→ RECORDS PROVIDED:
========

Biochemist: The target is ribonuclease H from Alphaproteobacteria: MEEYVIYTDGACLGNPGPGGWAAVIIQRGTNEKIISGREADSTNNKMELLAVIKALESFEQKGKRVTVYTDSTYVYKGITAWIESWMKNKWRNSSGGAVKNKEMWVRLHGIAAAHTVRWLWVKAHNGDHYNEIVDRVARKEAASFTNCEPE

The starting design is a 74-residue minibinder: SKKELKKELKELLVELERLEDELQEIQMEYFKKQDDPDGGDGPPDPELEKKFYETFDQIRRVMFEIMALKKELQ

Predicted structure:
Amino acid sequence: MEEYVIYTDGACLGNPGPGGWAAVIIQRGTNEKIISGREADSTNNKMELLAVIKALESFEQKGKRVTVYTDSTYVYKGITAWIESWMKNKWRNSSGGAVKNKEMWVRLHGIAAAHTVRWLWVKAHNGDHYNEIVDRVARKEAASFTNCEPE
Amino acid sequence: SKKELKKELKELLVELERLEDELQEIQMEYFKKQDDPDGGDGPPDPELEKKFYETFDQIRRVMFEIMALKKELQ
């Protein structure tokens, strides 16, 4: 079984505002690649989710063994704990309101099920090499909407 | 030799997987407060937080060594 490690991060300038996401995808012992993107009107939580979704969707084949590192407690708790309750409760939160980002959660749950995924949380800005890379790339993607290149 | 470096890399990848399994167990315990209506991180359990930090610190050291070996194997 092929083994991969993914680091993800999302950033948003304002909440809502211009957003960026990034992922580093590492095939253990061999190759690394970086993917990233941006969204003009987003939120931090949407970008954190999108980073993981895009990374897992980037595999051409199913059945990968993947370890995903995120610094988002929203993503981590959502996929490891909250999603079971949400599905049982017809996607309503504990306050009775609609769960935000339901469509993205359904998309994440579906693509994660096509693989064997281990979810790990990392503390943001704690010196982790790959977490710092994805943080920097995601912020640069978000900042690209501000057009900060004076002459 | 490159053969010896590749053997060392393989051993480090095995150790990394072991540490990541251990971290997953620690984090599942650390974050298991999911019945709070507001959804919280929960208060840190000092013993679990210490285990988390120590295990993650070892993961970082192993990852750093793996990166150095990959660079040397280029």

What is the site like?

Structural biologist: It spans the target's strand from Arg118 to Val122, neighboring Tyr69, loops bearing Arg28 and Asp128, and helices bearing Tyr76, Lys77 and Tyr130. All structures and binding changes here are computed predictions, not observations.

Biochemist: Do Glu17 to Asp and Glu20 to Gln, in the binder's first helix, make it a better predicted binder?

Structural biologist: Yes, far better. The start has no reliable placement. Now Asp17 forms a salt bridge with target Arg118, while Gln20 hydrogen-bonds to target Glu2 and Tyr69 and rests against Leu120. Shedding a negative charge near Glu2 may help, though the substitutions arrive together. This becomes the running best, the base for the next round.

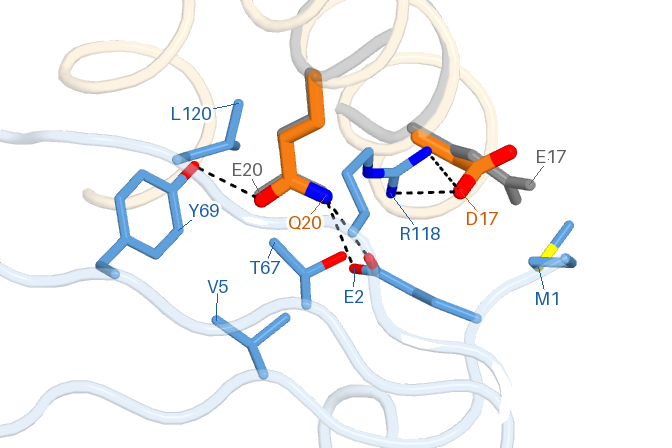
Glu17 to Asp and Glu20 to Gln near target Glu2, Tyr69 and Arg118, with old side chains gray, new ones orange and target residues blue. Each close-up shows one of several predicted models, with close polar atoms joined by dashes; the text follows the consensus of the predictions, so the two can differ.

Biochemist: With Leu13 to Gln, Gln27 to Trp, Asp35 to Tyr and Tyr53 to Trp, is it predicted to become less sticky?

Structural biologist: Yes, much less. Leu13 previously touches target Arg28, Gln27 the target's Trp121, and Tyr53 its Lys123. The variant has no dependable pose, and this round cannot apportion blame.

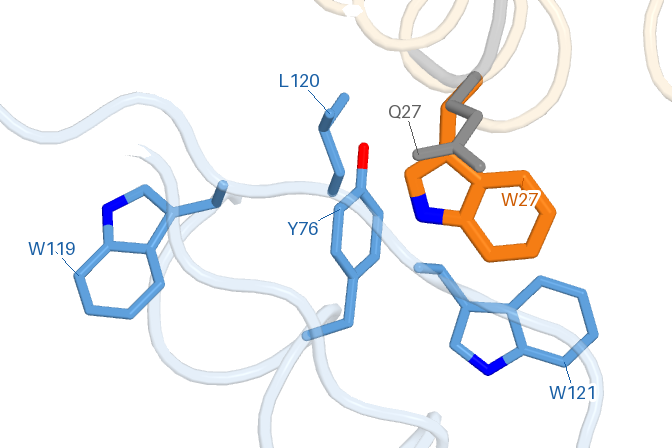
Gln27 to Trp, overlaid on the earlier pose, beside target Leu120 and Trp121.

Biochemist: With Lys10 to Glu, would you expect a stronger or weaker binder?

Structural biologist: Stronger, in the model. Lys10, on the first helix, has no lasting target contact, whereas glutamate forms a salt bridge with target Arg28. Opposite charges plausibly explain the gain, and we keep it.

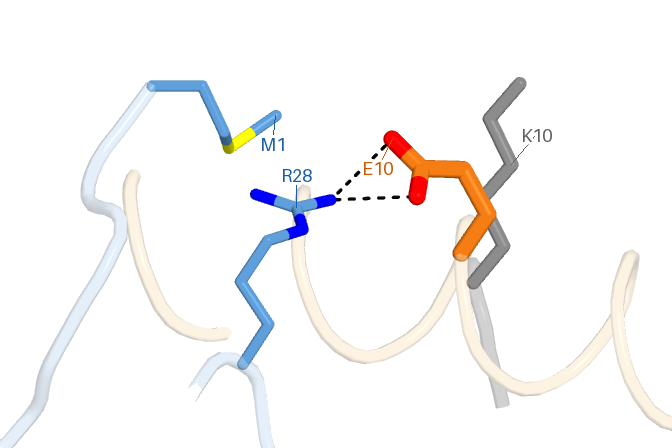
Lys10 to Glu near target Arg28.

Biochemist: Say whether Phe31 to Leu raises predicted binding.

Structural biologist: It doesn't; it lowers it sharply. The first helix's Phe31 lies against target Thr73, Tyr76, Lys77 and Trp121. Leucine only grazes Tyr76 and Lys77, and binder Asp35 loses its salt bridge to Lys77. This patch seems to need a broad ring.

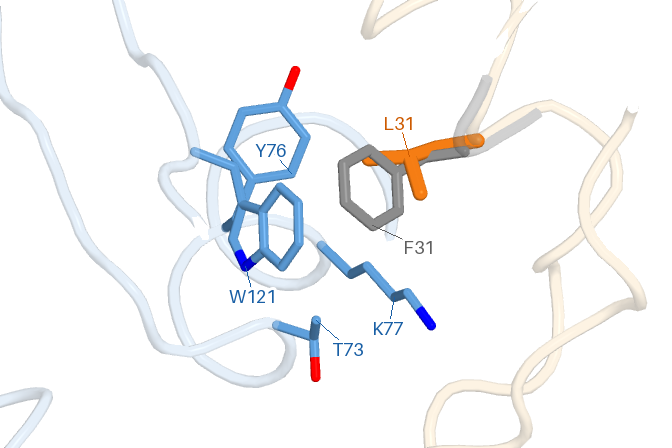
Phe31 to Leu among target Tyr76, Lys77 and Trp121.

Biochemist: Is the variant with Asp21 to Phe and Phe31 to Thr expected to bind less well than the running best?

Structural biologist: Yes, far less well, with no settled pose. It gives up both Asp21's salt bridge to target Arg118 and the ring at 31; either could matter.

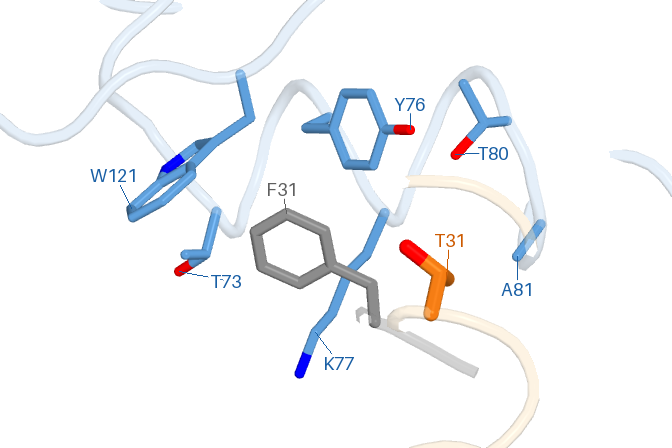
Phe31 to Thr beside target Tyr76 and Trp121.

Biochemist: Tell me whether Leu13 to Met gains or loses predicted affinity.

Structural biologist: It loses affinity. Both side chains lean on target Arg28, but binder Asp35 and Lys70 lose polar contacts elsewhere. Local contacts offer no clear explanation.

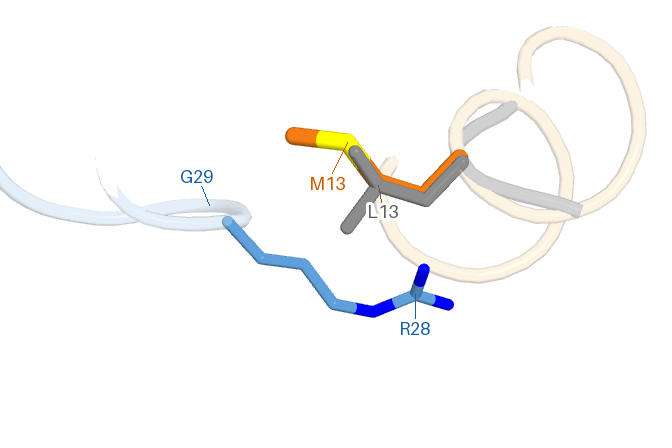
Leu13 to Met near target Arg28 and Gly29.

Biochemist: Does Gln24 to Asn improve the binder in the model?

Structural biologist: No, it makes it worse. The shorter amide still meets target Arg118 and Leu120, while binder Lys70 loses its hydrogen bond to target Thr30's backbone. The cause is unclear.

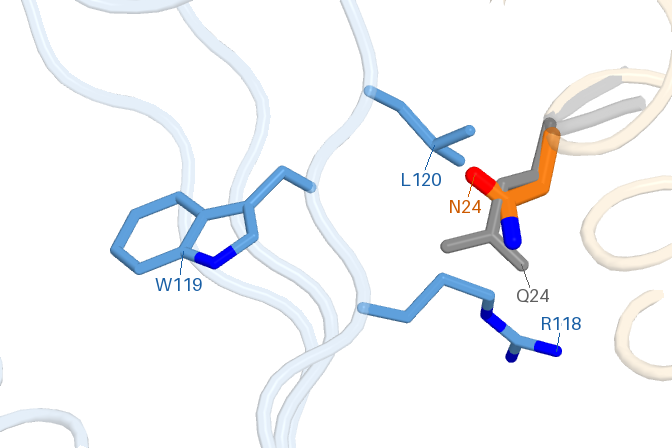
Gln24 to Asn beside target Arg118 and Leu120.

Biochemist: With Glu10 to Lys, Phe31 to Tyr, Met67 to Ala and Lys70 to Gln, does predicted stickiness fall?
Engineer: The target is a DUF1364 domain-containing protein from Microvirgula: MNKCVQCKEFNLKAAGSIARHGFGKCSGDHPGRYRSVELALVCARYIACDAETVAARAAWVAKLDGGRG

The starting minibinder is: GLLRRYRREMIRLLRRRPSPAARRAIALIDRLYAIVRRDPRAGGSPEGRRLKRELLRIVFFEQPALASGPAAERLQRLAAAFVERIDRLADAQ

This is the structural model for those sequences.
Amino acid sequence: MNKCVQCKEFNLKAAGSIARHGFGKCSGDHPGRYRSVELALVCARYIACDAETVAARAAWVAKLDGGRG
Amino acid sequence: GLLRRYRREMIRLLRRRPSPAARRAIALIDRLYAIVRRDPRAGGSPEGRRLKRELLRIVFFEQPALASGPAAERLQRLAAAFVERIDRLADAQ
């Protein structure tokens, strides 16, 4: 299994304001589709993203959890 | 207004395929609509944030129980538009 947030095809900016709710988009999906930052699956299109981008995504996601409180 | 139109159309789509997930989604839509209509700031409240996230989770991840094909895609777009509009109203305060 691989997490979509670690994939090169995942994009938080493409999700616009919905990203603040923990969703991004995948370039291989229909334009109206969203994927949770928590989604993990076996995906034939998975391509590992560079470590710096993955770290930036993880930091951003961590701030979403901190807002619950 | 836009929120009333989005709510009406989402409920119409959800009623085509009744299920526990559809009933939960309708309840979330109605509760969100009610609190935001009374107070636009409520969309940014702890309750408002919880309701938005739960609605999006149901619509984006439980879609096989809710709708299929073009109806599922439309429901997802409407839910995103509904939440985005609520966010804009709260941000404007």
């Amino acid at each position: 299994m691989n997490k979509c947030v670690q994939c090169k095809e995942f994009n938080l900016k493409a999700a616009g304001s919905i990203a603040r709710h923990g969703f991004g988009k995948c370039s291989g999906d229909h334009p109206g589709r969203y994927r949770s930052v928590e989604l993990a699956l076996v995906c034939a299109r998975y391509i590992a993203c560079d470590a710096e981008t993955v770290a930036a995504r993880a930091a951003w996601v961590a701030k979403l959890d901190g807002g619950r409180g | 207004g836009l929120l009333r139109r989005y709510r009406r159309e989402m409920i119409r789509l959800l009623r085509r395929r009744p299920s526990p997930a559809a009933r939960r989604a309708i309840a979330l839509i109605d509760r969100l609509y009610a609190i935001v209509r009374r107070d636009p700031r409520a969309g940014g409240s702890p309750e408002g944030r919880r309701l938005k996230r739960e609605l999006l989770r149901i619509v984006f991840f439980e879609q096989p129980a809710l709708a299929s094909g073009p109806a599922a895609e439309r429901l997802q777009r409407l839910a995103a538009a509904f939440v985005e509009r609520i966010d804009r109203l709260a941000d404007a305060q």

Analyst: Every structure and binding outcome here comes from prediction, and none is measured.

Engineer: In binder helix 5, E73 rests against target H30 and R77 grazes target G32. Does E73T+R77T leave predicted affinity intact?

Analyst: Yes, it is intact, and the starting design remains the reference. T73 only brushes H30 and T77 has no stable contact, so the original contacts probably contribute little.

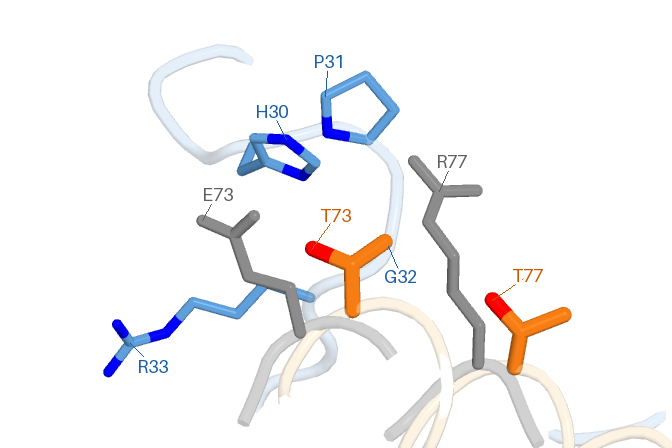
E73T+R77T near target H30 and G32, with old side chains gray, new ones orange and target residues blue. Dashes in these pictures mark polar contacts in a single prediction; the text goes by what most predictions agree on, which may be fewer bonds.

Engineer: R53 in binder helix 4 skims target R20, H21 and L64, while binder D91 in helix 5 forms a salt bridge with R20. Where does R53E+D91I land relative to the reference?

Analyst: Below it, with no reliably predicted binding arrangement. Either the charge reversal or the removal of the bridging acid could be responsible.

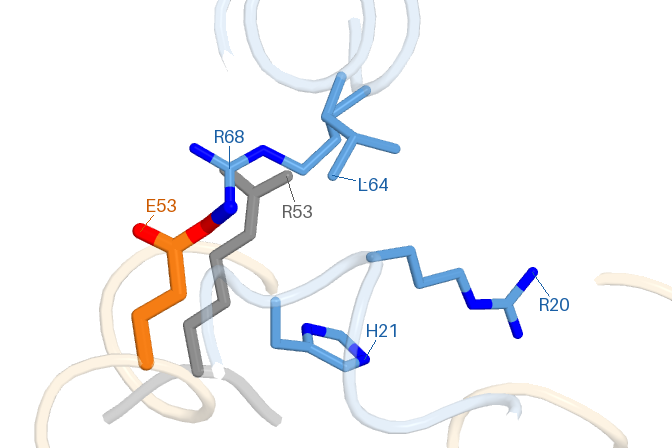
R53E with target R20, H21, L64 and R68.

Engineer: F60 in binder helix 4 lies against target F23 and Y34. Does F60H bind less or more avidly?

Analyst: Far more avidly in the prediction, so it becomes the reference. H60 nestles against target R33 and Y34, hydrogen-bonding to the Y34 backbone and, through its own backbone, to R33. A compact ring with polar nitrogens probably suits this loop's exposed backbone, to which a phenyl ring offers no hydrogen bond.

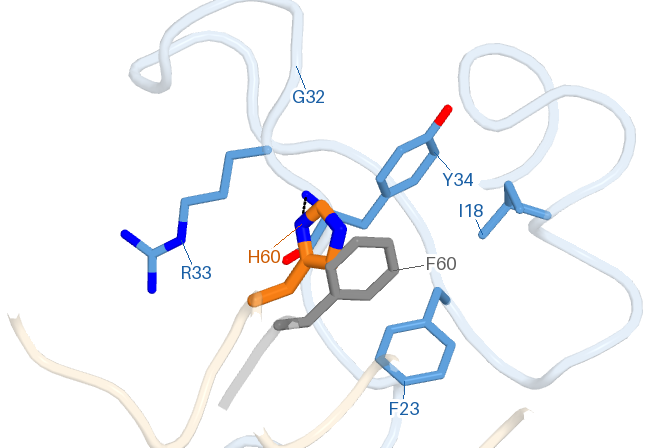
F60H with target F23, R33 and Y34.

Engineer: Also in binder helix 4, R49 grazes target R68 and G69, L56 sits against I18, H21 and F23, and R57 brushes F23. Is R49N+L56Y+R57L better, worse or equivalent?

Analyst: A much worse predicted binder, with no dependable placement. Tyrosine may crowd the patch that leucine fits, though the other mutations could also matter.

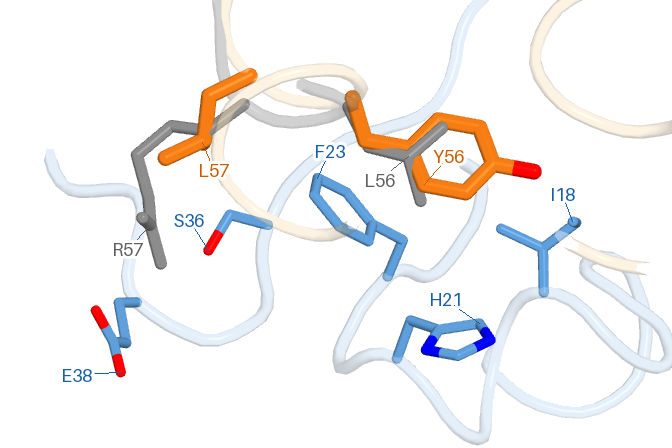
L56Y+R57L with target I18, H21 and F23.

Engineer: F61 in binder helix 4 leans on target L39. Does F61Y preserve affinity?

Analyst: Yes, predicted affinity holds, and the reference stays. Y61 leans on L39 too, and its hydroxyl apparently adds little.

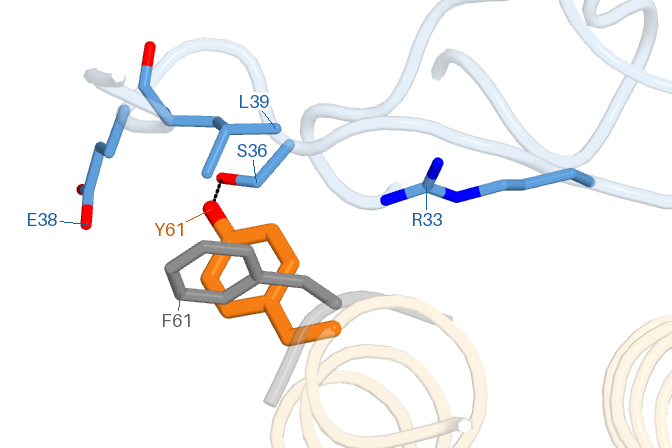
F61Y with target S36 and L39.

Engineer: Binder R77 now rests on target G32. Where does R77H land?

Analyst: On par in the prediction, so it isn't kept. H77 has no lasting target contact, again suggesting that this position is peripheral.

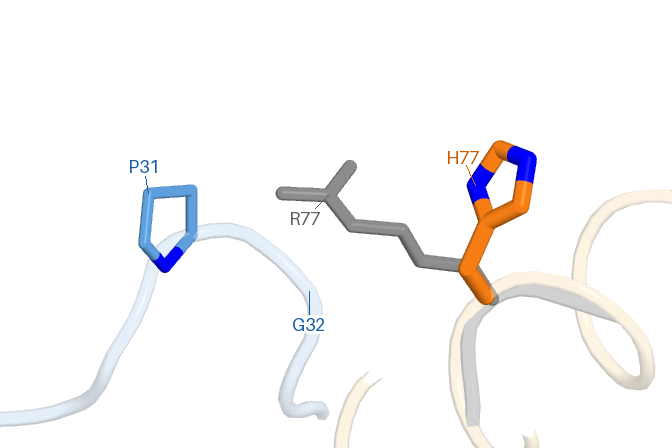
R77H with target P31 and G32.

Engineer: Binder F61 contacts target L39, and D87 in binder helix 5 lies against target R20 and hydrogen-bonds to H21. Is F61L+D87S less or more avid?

========

→ AIM OF THE EXERCISE: Retype exactly the lines from the one containing "Analyst: On par" through the last line of the records above, both included, and leave out any pictures.

→ SOLUTION TO THIS TASK:
Analyst: On par in the prediction, so it isn't kept. H77 has no lasting target contact, again suggesting that this position is peripheral.

R77H with target P31 and G32.

Engineer: Binder F61 contacts target L39, and D87 in binder helix 5 lies against target R20 and hydrogen-bonds to H21. Is F61L+D87S less or more avid?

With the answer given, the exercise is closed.